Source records
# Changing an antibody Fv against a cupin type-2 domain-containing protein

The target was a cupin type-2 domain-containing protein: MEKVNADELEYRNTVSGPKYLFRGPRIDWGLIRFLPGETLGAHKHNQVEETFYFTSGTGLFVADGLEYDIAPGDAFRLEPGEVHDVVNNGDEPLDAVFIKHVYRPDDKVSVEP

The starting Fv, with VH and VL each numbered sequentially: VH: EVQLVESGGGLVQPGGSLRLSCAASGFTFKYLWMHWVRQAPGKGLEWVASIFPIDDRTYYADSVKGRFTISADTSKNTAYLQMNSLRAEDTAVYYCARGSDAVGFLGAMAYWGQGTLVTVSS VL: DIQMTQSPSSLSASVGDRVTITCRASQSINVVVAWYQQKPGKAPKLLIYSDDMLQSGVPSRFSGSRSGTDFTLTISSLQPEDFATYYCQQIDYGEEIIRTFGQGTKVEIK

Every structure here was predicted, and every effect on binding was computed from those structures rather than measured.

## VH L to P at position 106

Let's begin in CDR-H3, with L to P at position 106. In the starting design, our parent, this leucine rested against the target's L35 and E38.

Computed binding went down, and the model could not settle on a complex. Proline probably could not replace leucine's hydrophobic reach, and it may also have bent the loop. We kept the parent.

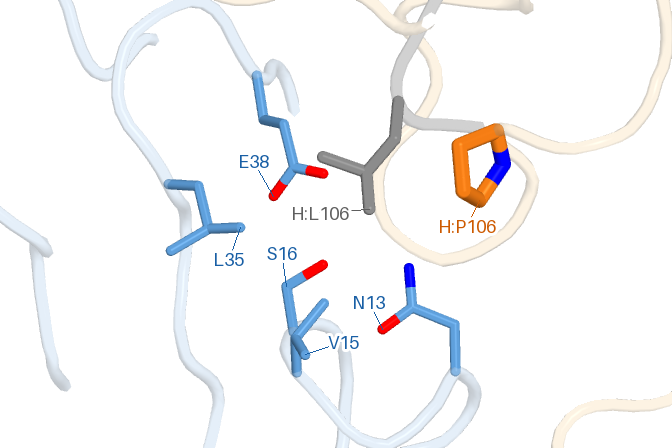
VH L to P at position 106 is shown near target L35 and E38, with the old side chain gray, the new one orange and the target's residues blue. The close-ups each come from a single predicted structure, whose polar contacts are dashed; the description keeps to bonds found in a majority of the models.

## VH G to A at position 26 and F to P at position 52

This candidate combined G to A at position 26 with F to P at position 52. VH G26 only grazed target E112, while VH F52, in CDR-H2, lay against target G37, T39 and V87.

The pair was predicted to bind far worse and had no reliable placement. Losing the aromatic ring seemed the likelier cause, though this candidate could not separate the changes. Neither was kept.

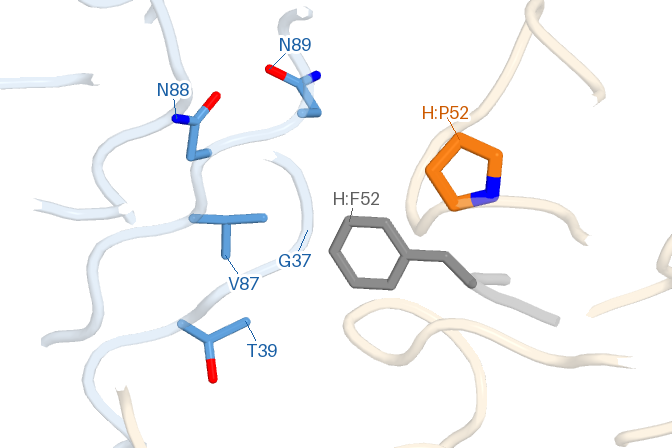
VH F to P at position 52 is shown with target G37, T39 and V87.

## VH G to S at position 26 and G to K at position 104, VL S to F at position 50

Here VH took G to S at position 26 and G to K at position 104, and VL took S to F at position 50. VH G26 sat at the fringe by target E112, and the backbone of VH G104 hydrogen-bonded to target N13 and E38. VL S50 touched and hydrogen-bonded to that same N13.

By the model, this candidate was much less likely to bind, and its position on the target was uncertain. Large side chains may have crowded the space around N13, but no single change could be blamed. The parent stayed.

> _Task_: What is needed is an exact reprint of every entry, pictures excluded.

> _Task response_:
# Changing an antibody Fv against a cupin type-2 domain-containing protein

The target was a cupin type-2 domain-containing protein: MEKVNADELEYRNTVSGPKYLFRGPRIDWGLIRFLPGETLGAHKHNQVEETFYFTSGTGLFVADGLEYDIAPGDAFRLEPGEVHDVVNNGDEPLDAVFIKHVYRPDDKVSVEP

The starting Fv, with VH and VL each numbered sequentially: VH: EVQLVESGGGLVQPGGSLRLSCAASGFTFKYLWMHWVRQAPGKGLEWVASIFPIDDRTYYADSVKGRFTISADTSKNTAYLQMNSLRAEDTAVYYCARGSDAVGFLGAMAYWGQGTLVTVSS VL: DIQMTQSPSSLSASVGDRVTITCRASQSINVVVAWYQQKPGKAPKLLIYSDDMLQSGVPSRFSGSRSGTDFTLTISSLQPEDFATYYCQQIDYGEEIIRTFGQGTKVEIK

Every structure here was predicted, and every effect on binding was computed from those structures rather than measured.

## VH L to P at position 106

Let's begin in CDR-H3, with L to P at position 106. In the starting design, our parent, this leucine rested against the target's L35 and E38.

Computed binding went down, and the model could not settle on a complex. Proline probably could not replace leucine's hydrophobic reach, and it may also have bent the loop. We kept the parent.

VH L to P at position 106 is shown near target L35 and E38, with the old side chain gray, the new one orange and the target's residues blue. The close-ups each come from a single predicted structure, whose polar contacts are dashed; the description keeps to bonds found in a majority of the models.

## VH G to A at position 26 and F to P at position 52

This candidate combined G to A at position 26 with F to P at position 52. VH G26 only grazed target E112, while VH F52, in CDR-H2, lay against target G37, T39 and V87.

The pair was predicted to bind far worse and had no reliable placement. Losing the aromatic ring seemed the likelier cause, though this candidate could not separate the changes. Neither was kept.

VH F to P at position 52 is shown with target G37, T39 and V87.

## VH G to S at position 26 and G to K at position 104, VL S to F at position 50

Here VH took G to S at position 26 and G to K at position 104, and VL took S to F at position 50. VH G26 sat at the fringe by target E112, and the backbone of VH G104 hydrogen-bonded to target N13 and E38. VL S50 touched and hydrogen-bonded to that same N13.

By the model, this candidate was much less likely to bind, and its position on the target was uncertain. Large side chains may have crowded the space around N13, but no single change could be blamed. The parent stayed.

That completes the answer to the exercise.